Friday, December 31, 2021

Tokyo Gang vs Hong Kong Gang - Ken Takakura (1964) - St Paul's Church, Macau

 The fnal destination for Fujishima and Chang is the facade of the old church. It's here where they meet with Mo (Tetsurô Tanba). Unfortunately I have no idea what happens in the plot here because I only had the Japanese version. Anyway, I believe they discuss plans for the drugs as they walk around the area of the facade. Anyway, bar the unlikely outcome of me being able to identify some really obscure Hong Kong backstreets, I think this is the last post for this film, and the last post for 2021.

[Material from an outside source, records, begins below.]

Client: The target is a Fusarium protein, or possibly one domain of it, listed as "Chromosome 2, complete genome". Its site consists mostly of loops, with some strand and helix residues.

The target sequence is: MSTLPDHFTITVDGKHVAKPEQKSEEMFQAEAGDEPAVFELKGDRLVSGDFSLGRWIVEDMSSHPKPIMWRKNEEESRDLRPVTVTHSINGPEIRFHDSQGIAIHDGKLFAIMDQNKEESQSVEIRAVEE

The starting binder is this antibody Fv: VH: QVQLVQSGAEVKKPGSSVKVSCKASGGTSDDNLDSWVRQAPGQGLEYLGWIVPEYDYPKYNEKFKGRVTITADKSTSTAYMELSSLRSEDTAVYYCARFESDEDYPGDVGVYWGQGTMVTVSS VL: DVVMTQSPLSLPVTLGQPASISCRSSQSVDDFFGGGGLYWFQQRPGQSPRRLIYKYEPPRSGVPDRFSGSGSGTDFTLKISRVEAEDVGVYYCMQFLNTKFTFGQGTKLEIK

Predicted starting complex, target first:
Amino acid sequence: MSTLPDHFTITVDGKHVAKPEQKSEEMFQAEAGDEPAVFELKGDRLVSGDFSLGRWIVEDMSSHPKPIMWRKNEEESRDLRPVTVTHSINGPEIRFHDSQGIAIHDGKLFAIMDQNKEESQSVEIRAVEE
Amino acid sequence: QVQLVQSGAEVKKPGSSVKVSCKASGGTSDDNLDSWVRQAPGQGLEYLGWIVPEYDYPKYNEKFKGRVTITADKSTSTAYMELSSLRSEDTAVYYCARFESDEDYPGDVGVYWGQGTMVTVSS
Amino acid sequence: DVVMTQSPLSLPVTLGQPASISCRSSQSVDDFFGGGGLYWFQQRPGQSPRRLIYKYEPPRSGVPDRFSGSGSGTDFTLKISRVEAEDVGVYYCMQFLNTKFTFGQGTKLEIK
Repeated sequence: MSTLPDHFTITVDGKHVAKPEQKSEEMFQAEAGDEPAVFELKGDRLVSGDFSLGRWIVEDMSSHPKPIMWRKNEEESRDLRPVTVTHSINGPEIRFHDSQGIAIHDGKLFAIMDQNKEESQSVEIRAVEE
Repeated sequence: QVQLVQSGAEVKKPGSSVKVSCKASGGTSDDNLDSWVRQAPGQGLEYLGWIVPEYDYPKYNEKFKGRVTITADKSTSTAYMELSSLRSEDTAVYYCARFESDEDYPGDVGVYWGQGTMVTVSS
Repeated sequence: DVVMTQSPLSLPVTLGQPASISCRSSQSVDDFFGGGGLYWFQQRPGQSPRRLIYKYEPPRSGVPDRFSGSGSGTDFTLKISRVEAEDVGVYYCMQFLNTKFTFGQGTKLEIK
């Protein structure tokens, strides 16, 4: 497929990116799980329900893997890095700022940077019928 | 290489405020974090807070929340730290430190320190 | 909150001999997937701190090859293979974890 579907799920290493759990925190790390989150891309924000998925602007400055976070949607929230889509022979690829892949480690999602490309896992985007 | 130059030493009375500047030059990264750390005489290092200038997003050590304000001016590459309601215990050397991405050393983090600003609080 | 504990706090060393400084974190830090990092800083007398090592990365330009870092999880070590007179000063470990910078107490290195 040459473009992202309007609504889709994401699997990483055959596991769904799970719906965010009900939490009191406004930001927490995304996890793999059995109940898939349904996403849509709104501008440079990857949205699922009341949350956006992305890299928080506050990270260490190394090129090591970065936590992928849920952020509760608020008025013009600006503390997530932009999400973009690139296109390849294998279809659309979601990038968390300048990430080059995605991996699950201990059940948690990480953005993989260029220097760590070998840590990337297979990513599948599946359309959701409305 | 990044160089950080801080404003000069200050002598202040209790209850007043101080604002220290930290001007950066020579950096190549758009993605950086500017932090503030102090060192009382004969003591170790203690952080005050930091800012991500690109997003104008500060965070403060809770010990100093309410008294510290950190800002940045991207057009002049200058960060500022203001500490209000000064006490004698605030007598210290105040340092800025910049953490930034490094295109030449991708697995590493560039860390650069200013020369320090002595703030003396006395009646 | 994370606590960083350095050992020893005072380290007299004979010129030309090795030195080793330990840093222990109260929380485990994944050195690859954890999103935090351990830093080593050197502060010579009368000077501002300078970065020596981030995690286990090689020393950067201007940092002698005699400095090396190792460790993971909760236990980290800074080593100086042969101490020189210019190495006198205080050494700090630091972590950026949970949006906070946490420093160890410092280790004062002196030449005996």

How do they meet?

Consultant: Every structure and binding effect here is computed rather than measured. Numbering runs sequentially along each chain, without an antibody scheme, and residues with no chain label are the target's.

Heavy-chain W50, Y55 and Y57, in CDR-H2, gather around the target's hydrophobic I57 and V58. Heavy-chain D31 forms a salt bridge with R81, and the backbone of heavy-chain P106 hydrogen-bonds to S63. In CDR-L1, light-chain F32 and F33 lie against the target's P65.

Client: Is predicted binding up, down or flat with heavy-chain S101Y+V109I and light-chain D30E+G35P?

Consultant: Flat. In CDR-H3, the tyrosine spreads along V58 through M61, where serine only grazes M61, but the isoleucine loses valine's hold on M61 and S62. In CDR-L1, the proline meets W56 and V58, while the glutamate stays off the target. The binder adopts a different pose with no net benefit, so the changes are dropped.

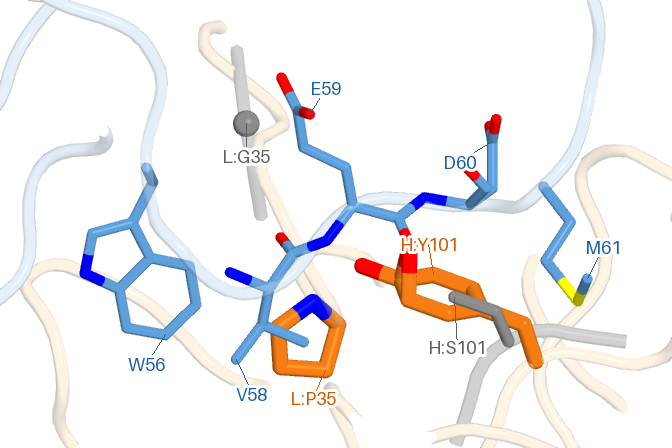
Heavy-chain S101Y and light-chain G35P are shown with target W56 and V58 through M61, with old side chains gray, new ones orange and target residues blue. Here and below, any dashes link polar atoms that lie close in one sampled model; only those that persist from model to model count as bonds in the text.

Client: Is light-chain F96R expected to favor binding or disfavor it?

So Happy New Year to everyone and let's keep hoping that the world will start to return to normal at some point this year (unlikely for those of us in Hong Kong though).

Thursday, December 30, 2021

Tokyo Gang vs Hong Kong Gang - Ken Takakura (1964) - Largo Do Lilau, Macau

After Chang meets with Fujishima, the pair walk to a rendezvous at the St Paul's Church via Largo Do Lilau. This could almost be a complete repeat of the scene shot for Narazumono (I'm still not sure which one was filmed first, but I think it was this one).

Wednesday, December 29, 2021

Tokyo Gang vs Hong Kong Gang - Ken Takakura (1964) - Rua de Santa Clara, Macau

After Kirahata's mission to Hong Kong, his boss in Japan sends Fujishima (Koji Tsuruta) to Macau to arrange the retrieval of the drugs. Chang meets with Fujishima on a park bench on Rua de Santa Clara. In the background of the lower image you can see the Club Militar.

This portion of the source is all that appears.